Care and mobility considerations
Acute Myeloid Leukaemia (AML)
Treatment and recovery for those who successfully undergo combination chemotherapy or bone marrow transplant is likely to take 1 year to 2 years. Needs are likely, related to both treatment and the disease. During this period they are likely to have periods of being immunosuppressed and be unable to go out in public. Episodes of severe fatigue may endure for many months related to chemotherapy treatment and anaemia.
Mobility
Severe fatigue and reduced exercise tolerance related to any of the following may reduce the ability to walk:
- Chemotherapy treatment
- Anaemia
- Side effects of drugs used – effects on lungs (pulmonary oedema), spinal cord, brain (cerebellum) and nerves
People who are immunosuppressed may be advised to avoid public places.
Care
Severe fatigue may make activities of daily living difficult.

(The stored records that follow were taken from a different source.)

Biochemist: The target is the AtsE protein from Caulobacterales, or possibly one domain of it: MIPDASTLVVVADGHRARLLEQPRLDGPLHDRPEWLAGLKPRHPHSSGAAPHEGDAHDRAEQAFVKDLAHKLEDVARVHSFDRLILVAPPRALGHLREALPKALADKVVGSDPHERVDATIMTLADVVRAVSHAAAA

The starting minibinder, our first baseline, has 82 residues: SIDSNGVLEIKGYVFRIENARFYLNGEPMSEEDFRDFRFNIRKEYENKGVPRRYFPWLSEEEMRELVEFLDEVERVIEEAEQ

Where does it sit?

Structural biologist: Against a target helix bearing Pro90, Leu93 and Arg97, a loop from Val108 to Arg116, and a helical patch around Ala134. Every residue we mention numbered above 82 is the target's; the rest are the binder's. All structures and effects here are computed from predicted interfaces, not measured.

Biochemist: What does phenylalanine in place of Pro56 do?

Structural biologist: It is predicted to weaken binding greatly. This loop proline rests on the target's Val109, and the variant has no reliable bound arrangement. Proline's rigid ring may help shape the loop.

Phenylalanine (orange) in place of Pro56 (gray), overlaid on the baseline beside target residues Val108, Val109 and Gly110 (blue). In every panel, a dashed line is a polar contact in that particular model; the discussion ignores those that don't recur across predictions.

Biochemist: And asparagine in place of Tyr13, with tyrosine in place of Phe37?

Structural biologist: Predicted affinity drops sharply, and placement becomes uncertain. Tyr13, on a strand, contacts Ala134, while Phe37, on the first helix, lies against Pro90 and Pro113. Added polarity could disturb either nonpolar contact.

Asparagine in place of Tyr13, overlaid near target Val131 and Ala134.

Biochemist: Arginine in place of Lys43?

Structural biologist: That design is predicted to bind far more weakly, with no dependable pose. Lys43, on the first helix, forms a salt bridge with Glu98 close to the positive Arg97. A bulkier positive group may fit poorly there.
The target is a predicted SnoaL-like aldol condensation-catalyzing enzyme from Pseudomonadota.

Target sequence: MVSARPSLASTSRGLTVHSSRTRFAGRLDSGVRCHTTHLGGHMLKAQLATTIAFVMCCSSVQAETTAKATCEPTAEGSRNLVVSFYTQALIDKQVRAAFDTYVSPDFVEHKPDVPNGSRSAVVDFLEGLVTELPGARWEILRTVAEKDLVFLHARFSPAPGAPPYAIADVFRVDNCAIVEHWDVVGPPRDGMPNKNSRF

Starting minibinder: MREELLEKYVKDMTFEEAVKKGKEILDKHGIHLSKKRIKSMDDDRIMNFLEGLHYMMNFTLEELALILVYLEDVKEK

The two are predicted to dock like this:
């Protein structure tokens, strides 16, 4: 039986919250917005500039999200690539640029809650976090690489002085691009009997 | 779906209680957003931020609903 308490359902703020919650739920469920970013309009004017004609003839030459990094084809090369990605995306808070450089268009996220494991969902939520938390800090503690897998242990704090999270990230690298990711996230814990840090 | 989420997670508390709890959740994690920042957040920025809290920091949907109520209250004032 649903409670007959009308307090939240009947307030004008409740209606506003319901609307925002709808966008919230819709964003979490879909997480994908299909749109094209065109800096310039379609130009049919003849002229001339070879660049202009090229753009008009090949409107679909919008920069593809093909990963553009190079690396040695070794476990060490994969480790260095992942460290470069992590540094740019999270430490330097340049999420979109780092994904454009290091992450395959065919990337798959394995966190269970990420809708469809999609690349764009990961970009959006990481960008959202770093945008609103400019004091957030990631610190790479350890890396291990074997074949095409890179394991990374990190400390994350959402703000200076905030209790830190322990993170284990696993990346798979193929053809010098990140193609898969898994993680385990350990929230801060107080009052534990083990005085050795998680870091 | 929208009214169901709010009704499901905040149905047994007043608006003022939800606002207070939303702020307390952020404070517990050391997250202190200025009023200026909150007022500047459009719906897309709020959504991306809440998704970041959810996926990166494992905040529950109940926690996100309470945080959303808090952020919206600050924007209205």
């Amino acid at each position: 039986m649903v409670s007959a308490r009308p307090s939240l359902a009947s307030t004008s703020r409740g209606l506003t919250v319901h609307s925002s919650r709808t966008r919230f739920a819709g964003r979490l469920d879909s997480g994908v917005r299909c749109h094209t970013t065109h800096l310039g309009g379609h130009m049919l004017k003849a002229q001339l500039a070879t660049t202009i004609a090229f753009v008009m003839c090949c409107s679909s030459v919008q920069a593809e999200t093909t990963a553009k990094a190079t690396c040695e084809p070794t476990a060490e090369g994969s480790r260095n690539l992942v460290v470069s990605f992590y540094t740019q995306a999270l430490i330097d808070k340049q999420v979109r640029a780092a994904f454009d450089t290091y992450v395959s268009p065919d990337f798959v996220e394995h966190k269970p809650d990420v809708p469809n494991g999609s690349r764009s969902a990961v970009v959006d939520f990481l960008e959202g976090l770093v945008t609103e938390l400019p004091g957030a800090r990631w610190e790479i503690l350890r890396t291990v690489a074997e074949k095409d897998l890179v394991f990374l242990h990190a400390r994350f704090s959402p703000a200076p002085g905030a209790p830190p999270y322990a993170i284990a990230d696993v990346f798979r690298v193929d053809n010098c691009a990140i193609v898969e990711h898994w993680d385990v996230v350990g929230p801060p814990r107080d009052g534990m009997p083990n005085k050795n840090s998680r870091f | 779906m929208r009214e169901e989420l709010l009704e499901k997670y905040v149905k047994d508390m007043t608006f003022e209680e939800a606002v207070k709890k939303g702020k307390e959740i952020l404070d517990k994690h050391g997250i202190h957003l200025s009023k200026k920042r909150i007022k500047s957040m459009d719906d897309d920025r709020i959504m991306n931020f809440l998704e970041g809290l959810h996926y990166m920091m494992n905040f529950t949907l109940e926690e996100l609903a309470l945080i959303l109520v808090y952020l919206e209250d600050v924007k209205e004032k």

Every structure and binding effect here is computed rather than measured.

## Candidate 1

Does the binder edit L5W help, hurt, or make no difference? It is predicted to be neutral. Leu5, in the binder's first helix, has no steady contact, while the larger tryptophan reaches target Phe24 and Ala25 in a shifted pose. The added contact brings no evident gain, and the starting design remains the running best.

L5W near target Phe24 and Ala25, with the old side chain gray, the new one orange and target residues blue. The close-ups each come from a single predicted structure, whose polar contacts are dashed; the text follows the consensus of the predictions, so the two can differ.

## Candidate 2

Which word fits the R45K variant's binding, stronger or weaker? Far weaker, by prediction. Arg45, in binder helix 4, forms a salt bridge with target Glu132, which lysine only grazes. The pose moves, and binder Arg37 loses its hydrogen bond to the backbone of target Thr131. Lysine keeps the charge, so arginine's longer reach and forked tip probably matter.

Help with activities of daily living from someone else may be required because of pain, fatigue or dizziness.
Acute Lymphoblastic Leukaemia (ALL)
Treatment and recovery for those who successfully undergo combination chemotherapy or bone marrow transplant is likely to take 1 year to 2 years. Needs are likely, related to both treatment and the disease. During this period they are likely to have periods of being immunosuppressed and be unable to go out in public. Episodes of severe fatigue may endure for many months related to chemotherapy treatment and anaemia.
Mobility
Severe fatigue and reduced exercise tolerance related to any of the following may reduce the ability to walk:
- Chemotherapy treatment
- Anaemia
- Side effects of drugs used – effects on lungs (pulmonary oedema), spinal cord, brain (cerebellum) and nerves
People who are immunosuppressed may be advised to avoid public places.
Care
Severe fatigue may make activities of daily living difficult. Help with activities of daily living from someone else may be required because of pain, fatigue or dizziness.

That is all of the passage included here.